Dr Francesca Vanke, Senior Curator and Keeper of Fine and Decorative Art
This little girl appears in one of our most important paintings: The Paston Treasure. Painted around 1662-3 at Oxnead Hall, Norfolk, it contains many mysteries, but the girl is likely to represent one of two sisters, Mary Paston or her elder sister Margaret. Recent research strongly suggests that the most probable candidate is Margaret Paston (1652-c.1723).
In this picture Margaret looks rather doll-like. We can see little of her character beyond her beautiful but stiff dress, and the many props – songbook, parrot and instruments – which surround her. However, appearances do not tell the whole story! Margaret had a strong personality, considerable intellect, and an interesting later history. Her grandfather, William Paston, who probably commissioned this painting, left her £4000 in his will as a dowry. This was a vast sum for the time. At a period when most girls’ marriages were arranged entirely by their parents, this financial independence allowed Margaret to do something very unusual indeed: to choose her own husband. She chose a high-ranking Venetian diplomat, Girolamo Alberti di Conti. Her parents, Robert and Rebecca Paston, disapproved: Girolamo was an Italian Catholic, and they wanted an English nobleman for their daughter, the kind of man who would elevate the family’s social status. But Margaret married Girolamo in London in 1673, leaving England for good in 1675. Her parents seem never truly to have forgiven her, nor to have seen her again.

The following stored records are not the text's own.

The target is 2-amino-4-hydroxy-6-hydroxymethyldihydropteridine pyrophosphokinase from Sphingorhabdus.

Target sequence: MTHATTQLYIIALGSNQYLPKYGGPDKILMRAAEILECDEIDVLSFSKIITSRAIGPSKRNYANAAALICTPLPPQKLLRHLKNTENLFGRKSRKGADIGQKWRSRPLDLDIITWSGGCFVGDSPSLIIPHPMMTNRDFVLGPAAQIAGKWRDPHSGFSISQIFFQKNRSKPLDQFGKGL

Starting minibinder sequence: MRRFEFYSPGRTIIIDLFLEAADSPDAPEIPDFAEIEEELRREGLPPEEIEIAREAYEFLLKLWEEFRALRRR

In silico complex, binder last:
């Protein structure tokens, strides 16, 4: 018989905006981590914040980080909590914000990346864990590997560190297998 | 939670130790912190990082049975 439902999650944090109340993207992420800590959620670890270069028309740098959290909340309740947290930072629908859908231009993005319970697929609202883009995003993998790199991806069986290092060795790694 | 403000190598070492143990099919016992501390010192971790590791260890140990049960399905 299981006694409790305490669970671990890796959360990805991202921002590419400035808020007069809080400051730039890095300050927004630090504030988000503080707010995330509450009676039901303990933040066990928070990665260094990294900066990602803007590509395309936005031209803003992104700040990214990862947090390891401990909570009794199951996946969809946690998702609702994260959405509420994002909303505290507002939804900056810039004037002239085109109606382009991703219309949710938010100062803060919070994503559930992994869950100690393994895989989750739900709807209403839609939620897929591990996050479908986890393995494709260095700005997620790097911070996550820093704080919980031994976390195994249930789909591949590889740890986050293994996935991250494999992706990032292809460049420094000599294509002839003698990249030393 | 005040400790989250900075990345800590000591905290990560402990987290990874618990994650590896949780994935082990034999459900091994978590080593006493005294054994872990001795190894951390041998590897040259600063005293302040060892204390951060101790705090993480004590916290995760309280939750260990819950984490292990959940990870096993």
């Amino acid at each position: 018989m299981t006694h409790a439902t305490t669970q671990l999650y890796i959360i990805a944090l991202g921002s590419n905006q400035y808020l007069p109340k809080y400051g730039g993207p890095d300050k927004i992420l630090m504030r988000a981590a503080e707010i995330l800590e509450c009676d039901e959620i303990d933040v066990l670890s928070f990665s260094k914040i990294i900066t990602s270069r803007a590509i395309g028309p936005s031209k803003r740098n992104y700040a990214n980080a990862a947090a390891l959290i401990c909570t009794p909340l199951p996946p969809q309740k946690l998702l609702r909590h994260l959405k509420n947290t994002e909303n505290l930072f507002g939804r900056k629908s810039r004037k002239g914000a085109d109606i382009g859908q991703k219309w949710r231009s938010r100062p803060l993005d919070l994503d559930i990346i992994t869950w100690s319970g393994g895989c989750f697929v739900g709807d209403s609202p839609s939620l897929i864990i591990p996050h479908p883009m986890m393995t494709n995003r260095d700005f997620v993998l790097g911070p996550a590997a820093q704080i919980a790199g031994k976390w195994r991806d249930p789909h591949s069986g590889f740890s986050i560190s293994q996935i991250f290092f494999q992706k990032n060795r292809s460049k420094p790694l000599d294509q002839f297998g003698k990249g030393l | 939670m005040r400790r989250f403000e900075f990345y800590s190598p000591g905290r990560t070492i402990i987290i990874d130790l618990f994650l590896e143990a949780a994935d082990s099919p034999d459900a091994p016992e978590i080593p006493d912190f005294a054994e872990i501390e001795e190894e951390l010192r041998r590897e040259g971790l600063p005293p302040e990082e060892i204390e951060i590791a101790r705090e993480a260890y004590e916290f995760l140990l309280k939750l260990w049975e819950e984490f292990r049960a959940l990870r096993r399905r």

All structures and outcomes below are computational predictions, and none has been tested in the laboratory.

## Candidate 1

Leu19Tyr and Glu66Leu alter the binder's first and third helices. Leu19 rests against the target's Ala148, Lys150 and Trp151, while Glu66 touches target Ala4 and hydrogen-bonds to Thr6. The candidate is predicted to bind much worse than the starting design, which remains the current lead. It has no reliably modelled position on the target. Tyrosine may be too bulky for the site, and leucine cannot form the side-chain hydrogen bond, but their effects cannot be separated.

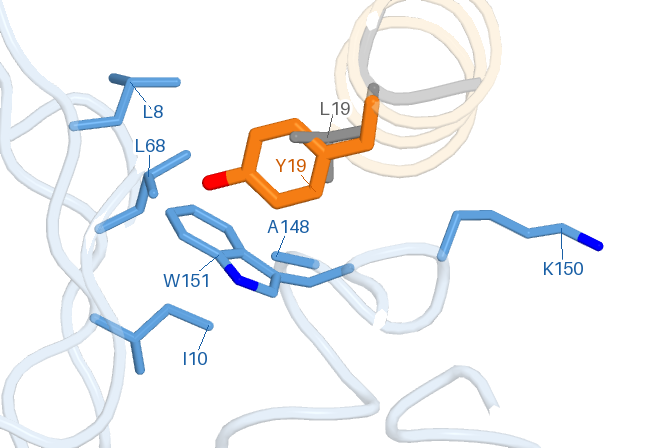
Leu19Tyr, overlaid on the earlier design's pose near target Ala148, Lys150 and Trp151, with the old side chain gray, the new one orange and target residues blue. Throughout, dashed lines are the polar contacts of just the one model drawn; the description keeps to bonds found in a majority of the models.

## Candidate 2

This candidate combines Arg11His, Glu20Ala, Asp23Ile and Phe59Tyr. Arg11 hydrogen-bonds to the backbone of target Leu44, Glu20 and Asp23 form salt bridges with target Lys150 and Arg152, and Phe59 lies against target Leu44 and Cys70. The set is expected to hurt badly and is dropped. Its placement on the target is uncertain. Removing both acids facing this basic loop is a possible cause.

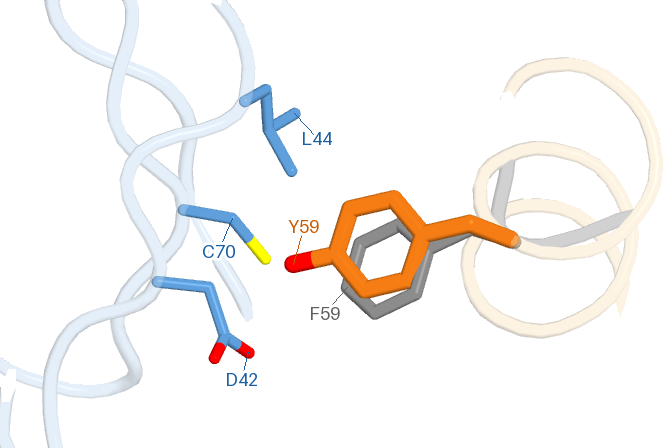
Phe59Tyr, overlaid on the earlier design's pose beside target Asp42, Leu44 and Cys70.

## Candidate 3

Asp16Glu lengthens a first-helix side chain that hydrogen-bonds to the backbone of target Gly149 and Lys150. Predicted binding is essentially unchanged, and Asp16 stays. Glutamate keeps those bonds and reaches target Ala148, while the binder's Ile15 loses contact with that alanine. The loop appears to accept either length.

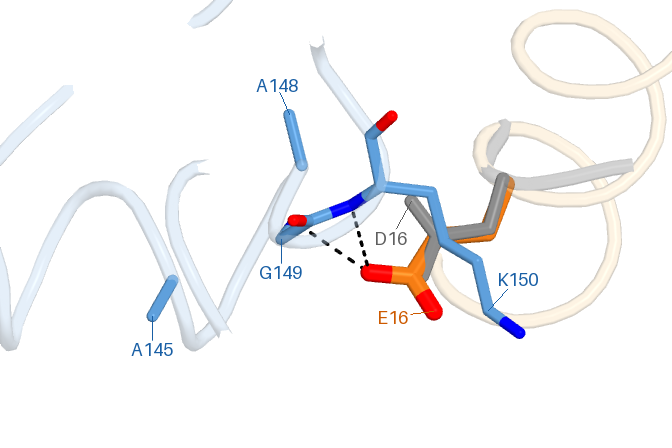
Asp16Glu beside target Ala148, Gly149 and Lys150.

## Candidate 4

In 2018, Michael Hunter, Emeritus Professor of History at London University, discovered a document in the Wellcome Library. It was a notebook written in Italian by Margaret in the 1680s, listing numerous pharmacological and alchemical recipes. Robert Paston was a keen alchemist, who had his own laboratory, but from the notebook it becomes clear that Margaret maintained her own alchemical workshop in Venice. Robert is mentioned in her book, along with his various scientific experiments undertaken at ‘casa Paston’, which must mean Oxnead Hall. Since Margaret left Norfolk aged only twenty-one and had almost no later contact, one can only conclude that she had assisted her father in his laboratory, and was thus involved with science herself from a young age.
Further research is needed to learn more about Margaret’s life in Venice, but this fascinating discovery adds greatly to our knowledge. Few seventeenth century women would have done what Margaret did, or have had the opportunity. (We should also remember that a woman not from the upper classes who practised alchemy and medicine at this date was more likely to be accused of witchcraft than anything else, but that’s another story!) Nonetheless, in Women’s History Month, it does make us think about just how much we do not know about the women of the past. The further back we go in time, the less information we are likely to have beyond formal, posed portraits. Evidence on a par with Margaret’s notebook is very rare, but now that we have it, it adds hugely to our understanding of this one woman, bringing her to life across four centuries.